Dataset items:
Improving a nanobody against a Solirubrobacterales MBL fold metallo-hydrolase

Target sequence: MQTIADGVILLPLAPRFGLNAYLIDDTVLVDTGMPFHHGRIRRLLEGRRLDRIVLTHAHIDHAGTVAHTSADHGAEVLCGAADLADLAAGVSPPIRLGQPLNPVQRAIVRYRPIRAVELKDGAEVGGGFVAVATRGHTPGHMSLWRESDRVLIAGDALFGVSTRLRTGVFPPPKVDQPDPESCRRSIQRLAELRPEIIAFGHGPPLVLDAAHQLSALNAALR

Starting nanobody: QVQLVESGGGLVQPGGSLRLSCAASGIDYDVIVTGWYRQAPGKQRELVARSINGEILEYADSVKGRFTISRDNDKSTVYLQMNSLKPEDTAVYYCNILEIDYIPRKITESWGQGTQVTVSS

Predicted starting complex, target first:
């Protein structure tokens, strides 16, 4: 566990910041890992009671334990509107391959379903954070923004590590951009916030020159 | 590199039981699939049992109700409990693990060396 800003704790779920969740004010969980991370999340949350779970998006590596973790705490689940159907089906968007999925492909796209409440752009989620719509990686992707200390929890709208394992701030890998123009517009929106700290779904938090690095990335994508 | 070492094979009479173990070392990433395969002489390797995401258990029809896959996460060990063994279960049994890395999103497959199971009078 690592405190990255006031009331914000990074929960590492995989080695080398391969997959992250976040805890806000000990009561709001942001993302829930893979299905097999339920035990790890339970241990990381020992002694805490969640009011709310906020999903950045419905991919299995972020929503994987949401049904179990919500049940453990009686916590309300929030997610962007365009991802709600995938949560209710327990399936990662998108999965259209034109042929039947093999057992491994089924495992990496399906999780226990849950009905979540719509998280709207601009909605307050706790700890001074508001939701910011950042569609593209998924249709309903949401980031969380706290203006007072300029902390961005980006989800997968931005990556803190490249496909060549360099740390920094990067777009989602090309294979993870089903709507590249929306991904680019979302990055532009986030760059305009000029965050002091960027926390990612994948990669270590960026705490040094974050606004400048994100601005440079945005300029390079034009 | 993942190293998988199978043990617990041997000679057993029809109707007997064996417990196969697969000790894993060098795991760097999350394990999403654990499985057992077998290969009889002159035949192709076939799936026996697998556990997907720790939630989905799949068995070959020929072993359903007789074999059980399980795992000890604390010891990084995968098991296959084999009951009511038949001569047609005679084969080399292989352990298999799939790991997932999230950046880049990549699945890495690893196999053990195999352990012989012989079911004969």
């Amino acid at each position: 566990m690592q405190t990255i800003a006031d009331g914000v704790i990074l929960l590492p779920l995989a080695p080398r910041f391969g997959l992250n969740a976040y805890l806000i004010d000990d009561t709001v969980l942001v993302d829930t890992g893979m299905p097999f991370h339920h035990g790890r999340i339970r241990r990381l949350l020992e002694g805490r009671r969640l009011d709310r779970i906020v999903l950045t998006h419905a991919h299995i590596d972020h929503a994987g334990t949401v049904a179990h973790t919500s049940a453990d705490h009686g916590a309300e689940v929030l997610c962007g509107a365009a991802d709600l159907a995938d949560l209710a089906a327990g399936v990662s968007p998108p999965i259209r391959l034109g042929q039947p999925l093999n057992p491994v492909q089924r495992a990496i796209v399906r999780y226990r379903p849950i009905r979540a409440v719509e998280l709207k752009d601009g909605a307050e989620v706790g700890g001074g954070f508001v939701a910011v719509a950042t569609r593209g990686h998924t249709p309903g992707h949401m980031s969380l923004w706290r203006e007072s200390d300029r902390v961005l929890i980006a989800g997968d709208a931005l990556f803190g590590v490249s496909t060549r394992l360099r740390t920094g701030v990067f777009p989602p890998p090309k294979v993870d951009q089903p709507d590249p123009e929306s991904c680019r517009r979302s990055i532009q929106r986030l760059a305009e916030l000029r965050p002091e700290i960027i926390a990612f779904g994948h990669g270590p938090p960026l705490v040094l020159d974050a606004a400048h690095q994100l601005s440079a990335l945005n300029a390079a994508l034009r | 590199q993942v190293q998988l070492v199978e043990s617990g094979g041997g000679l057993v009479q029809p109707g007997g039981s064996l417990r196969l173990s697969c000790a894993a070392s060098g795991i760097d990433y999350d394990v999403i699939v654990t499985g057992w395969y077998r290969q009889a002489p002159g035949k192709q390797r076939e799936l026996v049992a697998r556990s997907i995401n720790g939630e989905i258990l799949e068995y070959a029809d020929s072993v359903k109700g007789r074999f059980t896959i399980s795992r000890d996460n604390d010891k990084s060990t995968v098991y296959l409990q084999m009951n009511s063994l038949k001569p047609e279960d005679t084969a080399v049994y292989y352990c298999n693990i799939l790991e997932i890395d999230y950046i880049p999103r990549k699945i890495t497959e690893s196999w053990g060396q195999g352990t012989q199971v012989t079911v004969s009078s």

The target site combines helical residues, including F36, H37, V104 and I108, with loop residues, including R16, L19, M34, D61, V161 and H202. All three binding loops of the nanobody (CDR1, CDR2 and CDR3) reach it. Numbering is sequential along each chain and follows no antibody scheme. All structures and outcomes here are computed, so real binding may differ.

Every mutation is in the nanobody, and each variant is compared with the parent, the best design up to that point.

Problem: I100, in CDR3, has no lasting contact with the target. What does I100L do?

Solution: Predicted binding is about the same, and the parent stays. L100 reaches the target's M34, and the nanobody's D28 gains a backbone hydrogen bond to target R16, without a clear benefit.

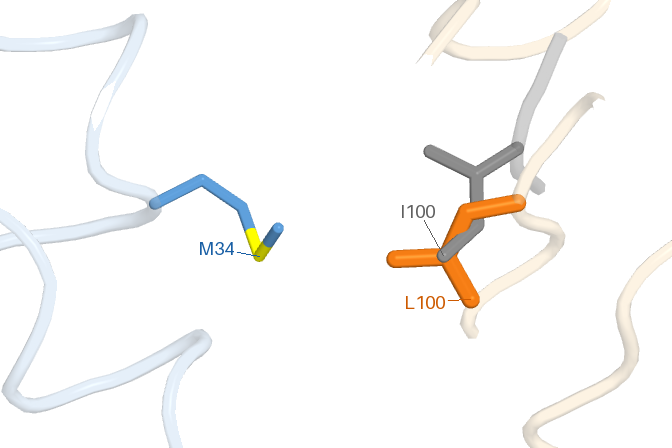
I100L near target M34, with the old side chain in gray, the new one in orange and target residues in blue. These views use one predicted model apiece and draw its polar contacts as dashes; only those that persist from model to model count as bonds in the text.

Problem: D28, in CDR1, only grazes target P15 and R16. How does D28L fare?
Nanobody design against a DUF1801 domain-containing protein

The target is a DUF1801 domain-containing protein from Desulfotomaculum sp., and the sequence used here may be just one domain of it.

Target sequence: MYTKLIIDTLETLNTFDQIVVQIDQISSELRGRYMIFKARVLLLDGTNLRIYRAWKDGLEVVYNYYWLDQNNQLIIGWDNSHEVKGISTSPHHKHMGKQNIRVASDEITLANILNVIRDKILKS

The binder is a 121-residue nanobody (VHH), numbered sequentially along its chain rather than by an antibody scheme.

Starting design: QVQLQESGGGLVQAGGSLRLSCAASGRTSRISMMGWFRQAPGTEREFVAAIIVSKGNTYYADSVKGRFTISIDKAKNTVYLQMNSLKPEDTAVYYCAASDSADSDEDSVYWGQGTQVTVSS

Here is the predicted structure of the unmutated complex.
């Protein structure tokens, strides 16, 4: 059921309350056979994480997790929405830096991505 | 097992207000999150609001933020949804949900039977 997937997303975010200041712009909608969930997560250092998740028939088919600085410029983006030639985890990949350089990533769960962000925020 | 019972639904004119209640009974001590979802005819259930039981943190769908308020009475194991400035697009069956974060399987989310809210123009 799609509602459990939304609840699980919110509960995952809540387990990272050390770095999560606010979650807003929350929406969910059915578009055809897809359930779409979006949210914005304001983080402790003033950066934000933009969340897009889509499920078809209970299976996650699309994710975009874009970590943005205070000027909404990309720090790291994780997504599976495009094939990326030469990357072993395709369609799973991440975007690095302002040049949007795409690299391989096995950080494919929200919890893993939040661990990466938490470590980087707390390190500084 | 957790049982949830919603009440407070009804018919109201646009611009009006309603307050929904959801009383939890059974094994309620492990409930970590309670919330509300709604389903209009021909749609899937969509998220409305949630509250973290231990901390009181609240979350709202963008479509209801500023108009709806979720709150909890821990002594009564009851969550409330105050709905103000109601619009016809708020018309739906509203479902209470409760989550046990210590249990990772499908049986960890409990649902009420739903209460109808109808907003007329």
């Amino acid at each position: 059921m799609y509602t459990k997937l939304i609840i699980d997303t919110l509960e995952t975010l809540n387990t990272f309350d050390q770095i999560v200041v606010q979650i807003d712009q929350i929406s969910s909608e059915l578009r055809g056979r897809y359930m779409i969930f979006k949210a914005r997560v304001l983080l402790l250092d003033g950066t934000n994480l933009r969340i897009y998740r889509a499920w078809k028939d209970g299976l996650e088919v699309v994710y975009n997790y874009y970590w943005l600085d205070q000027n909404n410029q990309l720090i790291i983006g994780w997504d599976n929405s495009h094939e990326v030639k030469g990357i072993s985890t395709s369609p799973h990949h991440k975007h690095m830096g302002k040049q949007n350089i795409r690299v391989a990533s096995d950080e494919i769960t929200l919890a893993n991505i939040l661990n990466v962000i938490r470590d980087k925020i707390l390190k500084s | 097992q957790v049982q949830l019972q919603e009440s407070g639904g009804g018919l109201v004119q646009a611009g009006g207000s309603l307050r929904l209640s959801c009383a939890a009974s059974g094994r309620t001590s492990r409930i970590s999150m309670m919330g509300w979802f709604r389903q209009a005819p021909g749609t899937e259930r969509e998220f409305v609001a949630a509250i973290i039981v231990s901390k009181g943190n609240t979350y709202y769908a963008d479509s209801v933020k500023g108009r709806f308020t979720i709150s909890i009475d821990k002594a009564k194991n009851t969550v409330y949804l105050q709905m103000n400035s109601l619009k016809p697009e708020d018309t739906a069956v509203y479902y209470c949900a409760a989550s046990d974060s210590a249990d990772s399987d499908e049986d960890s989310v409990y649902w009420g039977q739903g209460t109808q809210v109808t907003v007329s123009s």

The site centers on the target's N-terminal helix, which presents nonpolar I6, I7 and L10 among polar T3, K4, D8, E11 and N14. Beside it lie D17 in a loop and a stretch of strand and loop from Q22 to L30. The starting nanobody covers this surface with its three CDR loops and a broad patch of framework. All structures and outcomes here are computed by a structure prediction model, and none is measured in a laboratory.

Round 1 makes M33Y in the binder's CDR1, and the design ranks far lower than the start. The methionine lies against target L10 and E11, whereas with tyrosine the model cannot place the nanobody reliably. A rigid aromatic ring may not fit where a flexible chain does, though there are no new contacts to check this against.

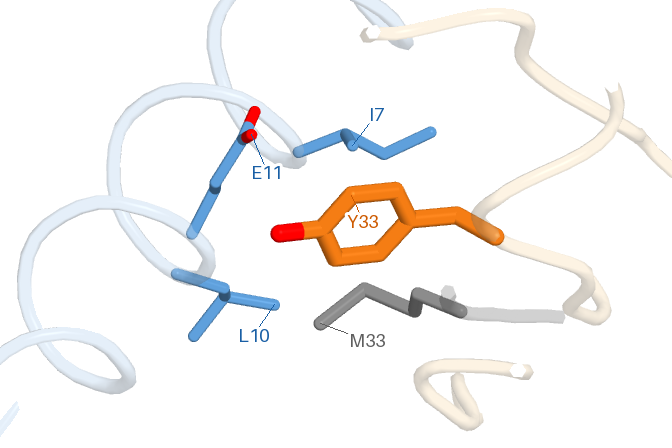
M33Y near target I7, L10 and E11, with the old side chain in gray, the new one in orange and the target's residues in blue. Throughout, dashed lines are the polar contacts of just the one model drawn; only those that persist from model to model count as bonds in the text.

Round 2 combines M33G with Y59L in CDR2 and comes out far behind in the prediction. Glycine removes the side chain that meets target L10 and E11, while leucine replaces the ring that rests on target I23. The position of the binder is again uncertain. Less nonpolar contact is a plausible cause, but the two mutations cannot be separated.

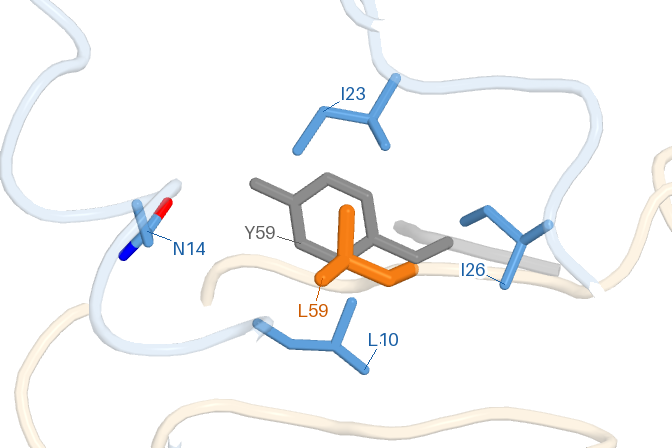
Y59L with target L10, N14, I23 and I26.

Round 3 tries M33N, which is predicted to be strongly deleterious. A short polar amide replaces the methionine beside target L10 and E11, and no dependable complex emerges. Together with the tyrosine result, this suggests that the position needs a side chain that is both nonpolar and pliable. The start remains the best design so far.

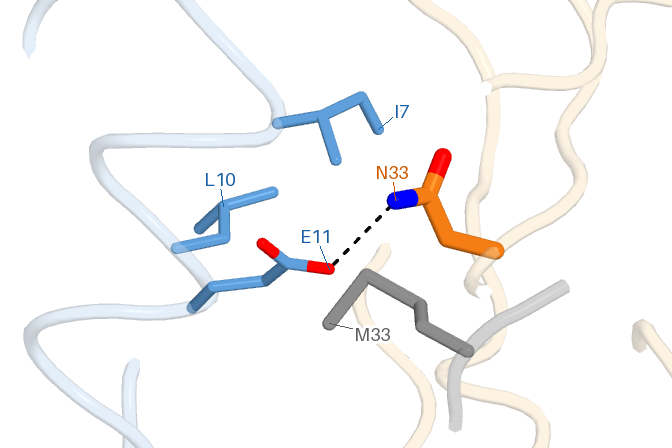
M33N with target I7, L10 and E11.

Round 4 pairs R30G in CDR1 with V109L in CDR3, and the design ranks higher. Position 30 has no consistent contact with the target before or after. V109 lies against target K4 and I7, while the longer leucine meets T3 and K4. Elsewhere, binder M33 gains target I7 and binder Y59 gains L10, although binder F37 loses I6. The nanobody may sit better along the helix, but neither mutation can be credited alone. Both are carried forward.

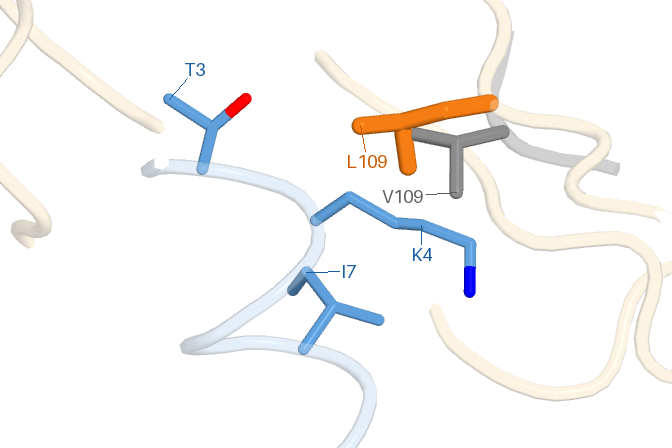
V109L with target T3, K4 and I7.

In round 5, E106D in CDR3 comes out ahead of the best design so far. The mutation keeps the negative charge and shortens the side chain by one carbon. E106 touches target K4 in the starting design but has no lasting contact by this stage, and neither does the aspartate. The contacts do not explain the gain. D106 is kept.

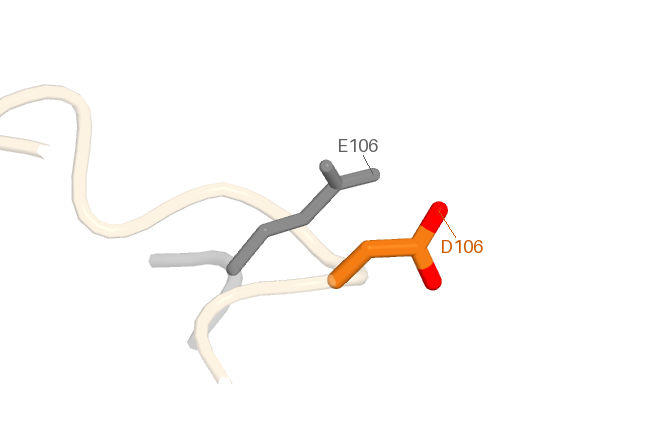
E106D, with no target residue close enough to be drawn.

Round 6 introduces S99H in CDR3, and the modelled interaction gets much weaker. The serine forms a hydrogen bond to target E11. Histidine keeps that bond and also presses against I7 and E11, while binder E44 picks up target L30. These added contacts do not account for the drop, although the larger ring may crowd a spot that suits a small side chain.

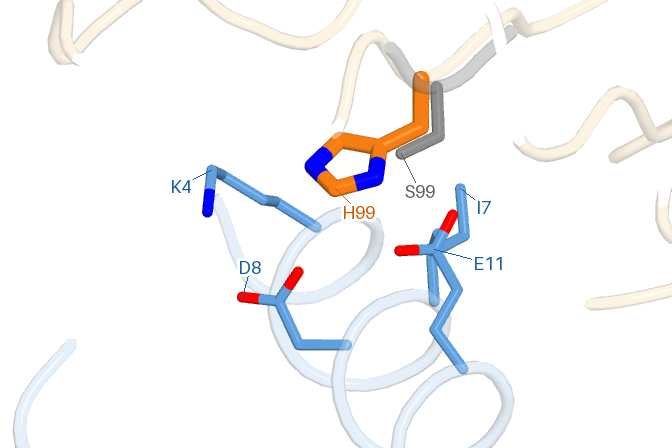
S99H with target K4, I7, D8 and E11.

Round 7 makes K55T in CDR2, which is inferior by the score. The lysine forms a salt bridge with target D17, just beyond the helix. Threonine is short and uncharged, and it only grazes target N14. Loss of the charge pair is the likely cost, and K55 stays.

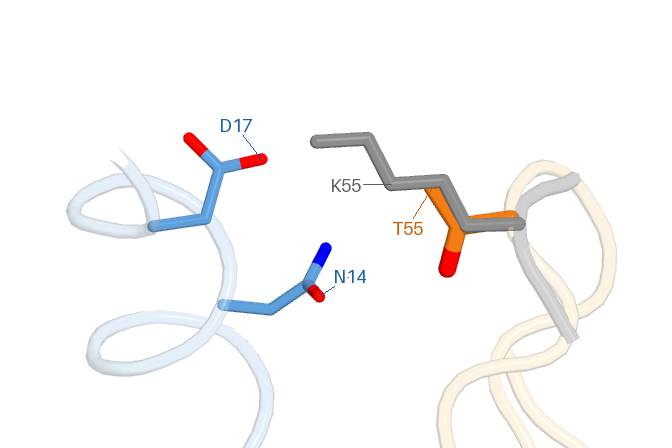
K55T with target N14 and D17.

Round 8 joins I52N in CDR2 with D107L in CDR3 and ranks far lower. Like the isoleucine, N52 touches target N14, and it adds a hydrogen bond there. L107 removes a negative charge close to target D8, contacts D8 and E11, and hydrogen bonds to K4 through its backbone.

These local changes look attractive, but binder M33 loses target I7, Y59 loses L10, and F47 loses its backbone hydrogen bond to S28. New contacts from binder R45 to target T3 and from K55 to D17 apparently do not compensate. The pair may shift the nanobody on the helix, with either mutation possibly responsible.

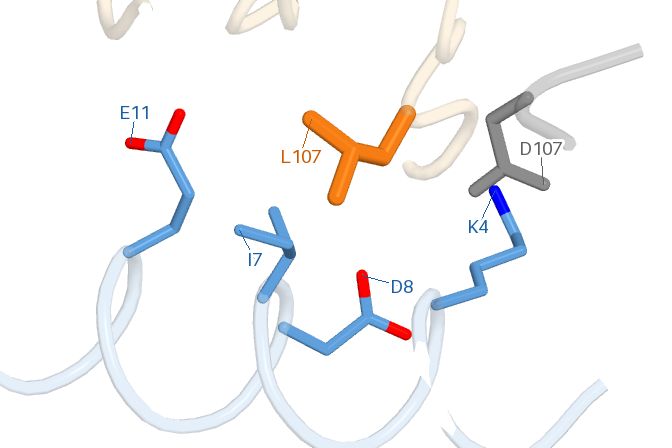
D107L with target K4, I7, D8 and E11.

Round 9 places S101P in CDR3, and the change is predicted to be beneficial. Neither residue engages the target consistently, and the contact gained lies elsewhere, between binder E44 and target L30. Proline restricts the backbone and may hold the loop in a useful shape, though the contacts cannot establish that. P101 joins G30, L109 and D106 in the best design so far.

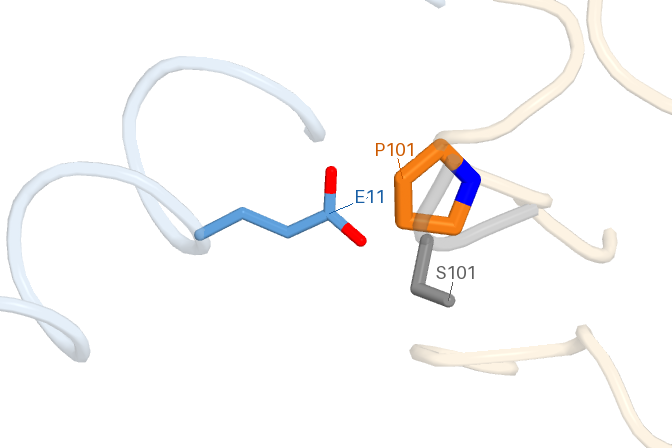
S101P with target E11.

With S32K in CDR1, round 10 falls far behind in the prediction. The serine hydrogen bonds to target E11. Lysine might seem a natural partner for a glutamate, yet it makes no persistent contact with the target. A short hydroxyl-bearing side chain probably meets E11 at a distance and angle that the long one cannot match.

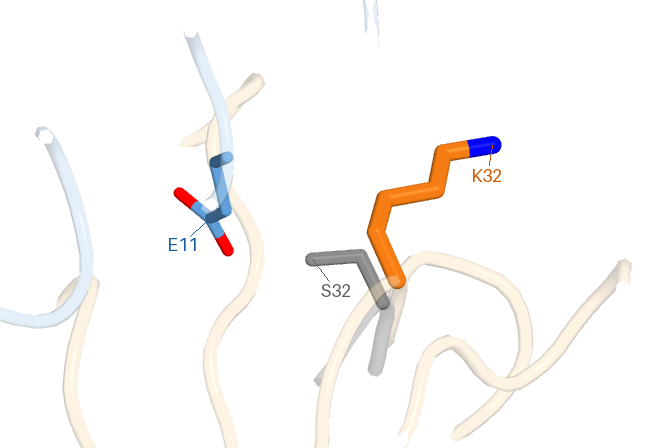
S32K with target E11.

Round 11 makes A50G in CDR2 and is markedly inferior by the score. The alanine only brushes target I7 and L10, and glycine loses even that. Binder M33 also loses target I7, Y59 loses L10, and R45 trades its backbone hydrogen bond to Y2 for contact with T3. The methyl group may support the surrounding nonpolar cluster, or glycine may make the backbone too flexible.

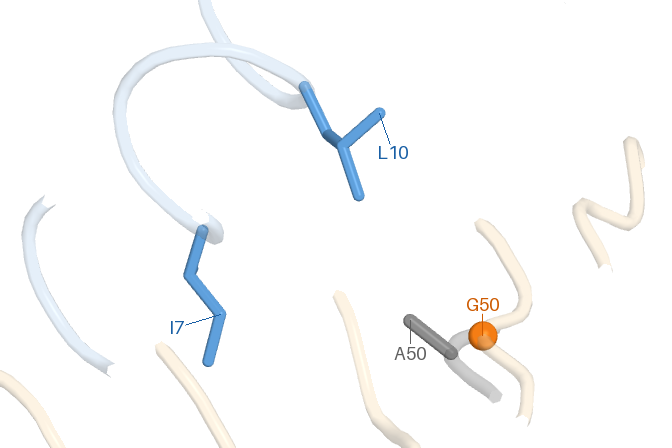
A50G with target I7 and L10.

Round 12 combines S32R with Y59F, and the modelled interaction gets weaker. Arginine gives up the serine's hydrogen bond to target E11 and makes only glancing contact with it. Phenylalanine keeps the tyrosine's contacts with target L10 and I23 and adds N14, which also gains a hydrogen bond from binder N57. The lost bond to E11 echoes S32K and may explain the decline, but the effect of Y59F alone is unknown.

| Work request |
Take every line from the records that holds "containing" and copy it down.

| Your solution |
Nanobody design against a DUF1801 domain-containing protein
The target is a DUF1801 domain-containing protein from Desulfotomaculum sp., and the sequence used here may be just one domain of it.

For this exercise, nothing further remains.